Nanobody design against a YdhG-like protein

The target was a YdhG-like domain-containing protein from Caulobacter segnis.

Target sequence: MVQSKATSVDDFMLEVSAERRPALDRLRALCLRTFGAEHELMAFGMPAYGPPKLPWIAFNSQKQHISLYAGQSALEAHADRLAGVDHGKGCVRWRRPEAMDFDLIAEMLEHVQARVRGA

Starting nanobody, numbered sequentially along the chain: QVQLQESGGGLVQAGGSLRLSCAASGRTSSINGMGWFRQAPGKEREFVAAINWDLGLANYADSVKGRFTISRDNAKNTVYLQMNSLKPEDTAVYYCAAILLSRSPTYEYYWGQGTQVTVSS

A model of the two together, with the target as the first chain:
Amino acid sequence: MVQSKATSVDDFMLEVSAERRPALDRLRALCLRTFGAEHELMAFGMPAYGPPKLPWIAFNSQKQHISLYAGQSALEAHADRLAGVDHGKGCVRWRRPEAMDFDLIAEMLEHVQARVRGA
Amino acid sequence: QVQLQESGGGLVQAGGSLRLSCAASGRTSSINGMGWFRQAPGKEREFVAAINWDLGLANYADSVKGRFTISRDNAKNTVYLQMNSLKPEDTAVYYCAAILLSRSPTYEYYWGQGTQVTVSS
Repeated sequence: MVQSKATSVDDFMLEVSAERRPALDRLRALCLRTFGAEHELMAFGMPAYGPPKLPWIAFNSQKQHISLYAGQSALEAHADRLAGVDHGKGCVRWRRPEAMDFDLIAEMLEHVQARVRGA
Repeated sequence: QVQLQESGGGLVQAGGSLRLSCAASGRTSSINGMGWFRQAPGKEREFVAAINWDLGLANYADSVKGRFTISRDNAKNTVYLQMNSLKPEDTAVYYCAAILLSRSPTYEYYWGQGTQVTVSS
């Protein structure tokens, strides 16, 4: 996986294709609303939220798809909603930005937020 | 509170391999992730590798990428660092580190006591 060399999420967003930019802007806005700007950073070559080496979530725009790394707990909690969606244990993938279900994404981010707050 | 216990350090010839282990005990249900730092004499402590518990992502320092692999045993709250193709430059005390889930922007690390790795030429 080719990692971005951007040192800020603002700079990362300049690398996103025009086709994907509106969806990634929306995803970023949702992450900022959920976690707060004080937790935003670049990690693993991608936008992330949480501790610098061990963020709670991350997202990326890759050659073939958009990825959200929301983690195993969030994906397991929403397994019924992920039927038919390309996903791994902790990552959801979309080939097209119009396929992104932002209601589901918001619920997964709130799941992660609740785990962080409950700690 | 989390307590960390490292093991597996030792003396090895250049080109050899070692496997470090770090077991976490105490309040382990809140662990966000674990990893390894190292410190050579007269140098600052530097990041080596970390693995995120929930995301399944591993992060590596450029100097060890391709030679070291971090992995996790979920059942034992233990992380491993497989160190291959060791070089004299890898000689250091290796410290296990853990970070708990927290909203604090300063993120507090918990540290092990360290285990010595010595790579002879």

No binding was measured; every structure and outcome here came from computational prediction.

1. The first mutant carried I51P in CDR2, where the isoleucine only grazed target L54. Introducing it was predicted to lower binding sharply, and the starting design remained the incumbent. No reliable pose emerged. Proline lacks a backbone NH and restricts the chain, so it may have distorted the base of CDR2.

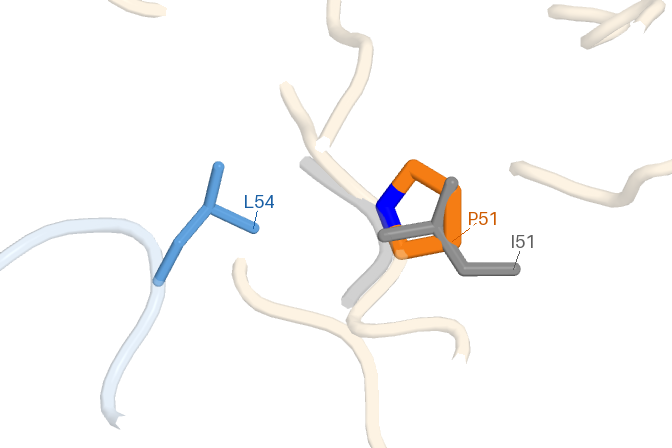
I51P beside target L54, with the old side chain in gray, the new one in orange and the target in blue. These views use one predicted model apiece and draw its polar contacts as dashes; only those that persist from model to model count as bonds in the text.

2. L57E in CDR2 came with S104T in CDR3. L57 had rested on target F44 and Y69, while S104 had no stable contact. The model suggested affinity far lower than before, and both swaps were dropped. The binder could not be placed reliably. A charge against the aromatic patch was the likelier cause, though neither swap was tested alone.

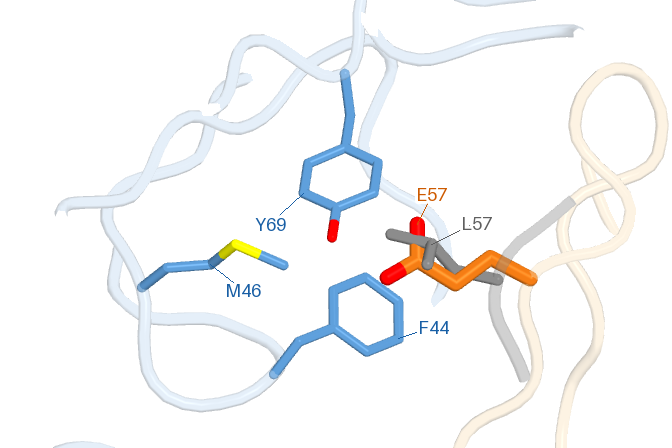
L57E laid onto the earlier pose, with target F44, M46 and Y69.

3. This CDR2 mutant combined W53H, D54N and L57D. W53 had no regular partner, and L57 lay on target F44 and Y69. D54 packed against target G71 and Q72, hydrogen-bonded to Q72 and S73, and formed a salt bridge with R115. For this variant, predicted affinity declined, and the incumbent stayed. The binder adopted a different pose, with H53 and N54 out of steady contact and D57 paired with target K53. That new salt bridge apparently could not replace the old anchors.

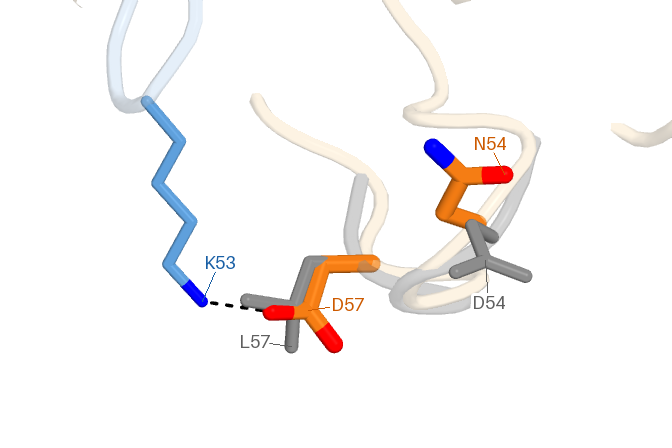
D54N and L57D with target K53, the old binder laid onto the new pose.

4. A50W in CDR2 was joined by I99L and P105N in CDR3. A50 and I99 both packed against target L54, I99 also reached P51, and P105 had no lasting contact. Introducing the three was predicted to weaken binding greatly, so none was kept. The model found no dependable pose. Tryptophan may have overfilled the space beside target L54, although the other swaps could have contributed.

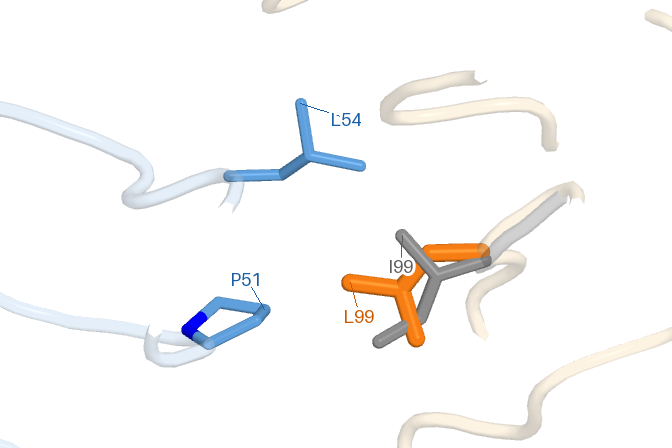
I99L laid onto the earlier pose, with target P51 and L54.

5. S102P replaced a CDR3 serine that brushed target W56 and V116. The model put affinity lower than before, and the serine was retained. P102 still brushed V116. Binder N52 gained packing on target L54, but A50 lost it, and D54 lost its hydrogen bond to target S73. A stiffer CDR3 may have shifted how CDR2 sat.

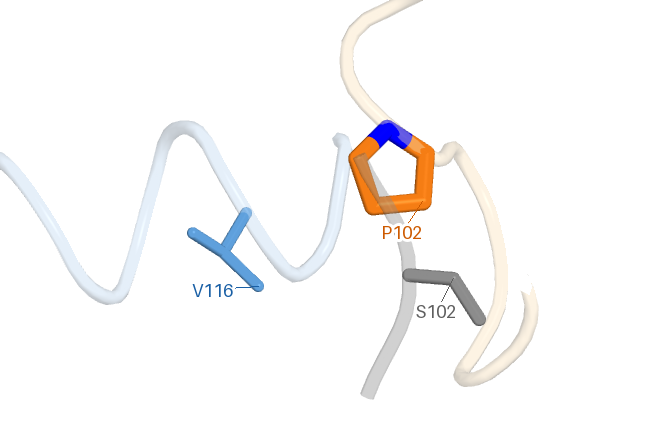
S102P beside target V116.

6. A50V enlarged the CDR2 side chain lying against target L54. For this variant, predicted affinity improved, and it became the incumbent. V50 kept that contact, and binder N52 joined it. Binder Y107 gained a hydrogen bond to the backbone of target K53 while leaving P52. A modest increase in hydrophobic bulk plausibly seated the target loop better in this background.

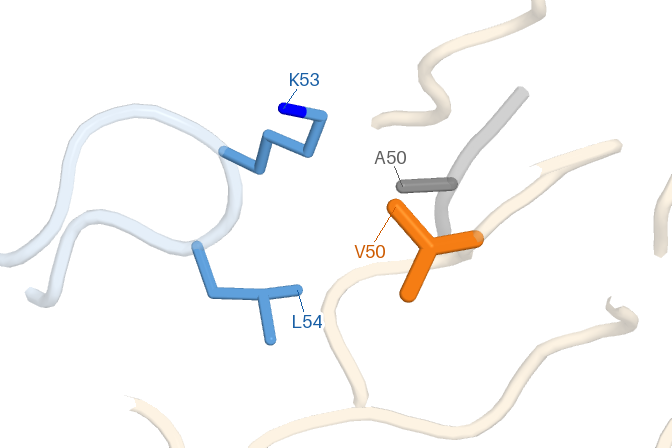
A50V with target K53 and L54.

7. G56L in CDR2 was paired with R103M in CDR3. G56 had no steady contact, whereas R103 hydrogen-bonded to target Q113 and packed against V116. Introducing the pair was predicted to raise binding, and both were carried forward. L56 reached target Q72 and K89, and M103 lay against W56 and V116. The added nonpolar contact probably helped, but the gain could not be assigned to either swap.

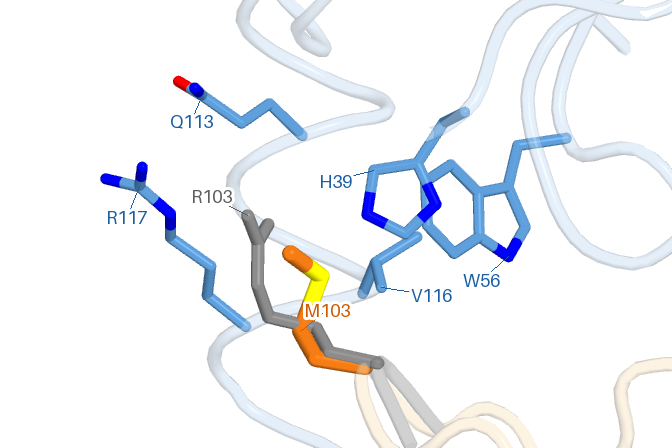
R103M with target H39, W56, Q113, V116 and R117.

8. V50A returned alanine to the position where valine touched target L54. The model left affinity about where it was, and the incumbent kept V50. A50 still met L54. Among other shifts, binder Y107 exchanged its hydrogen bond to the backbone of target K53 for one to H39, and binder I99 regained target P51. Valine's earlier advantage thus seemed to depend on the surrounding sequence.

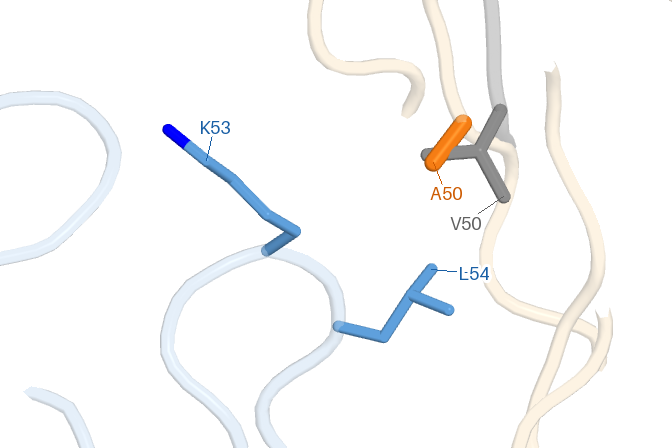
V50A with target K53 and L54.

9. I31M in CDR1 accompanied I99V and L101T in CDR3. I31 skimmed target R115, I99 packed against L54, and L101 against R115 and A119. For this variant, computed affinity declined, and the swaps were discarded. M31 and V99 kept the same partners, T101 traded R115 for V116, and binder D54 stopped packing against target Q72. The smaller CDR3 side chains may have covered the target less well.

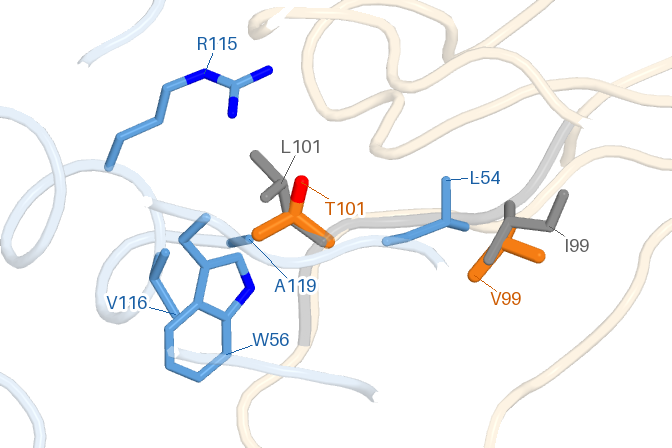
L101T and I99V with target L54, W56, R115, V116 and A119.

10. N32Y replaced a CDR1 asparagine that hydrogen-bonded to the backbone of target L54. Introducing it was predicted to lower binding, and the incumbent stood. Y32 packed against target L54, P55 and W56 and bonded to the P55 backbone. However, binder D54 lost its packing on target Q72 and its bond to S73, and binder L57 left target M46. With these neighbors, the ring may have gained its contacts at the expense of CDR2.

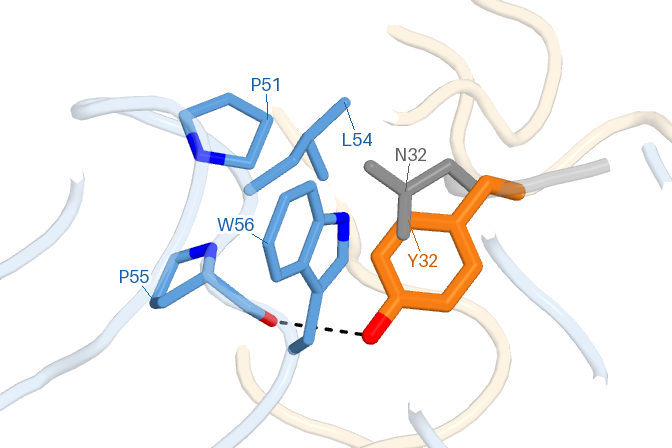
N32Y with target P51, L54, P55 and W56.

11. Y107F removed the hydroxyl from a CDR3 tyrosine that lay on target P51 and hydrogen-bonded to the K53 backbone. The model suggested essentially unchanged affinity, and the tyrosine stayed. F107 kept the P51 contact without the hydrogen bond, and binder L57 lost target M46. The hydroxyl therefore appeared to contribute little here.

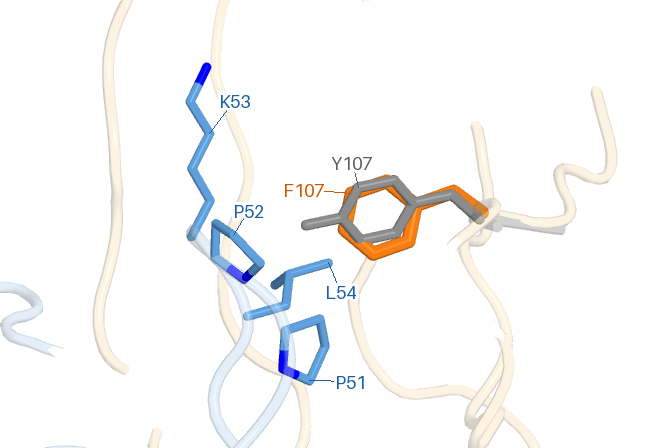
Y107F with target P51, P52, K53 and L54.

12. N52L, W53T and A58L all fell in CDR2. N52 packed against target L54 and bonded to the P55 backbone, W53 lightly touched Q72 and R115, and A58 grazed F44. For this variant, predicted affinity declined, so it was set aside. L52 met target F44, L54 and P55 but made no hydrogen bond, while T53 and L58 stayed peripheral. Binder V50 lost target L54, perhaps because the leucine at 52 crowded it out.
· · ·
> TASK OBJECTIVE
Which of the lines above hold the word "MVQSKATSVDDFMLEVSAERRPALDRLRALCLRTFGAEHELMAFGMPAYGPPKLPWIAFNSQKQHISLYAGQSALEAHADRLAGVDHGKGCVRWRRPEAMDFDLIAEMLEHVQARVRGA"? Copy each one.

> TASK RESULT
Target sequence: MVQSKATSVDDFMLEVSAERRPALDRLRALCLRTFGAEHELMAFGMPAYGPPKLPWIAFNSQKQHISLYAGQSALEAHADRLAGVDHGKGCVRWRRPEAMDFDLIAEMLEHVQARVRGA
Amino acid sequence: MVQSKATSVDDFMLEVSAERRPALDRLRALCLRTFGAEHELMAFGMPAYGPPKLPWIAFNSQKQHISLYAGQSALEAHADRLAGVDHGKGCVRWRRPEAMDFDLIAEMLEHVQARVRGA
Repeated sequence: MVQSKATSVDDFMLEVSAERRPALDRLRALCLRTFGAEHELMAFGMPAYGPPKLPWIAFNSQKQHISLYAGQSALEAHADRLAGVDHGKGCVRWRRPEAMDFDLIAEMLEHVQARVRGA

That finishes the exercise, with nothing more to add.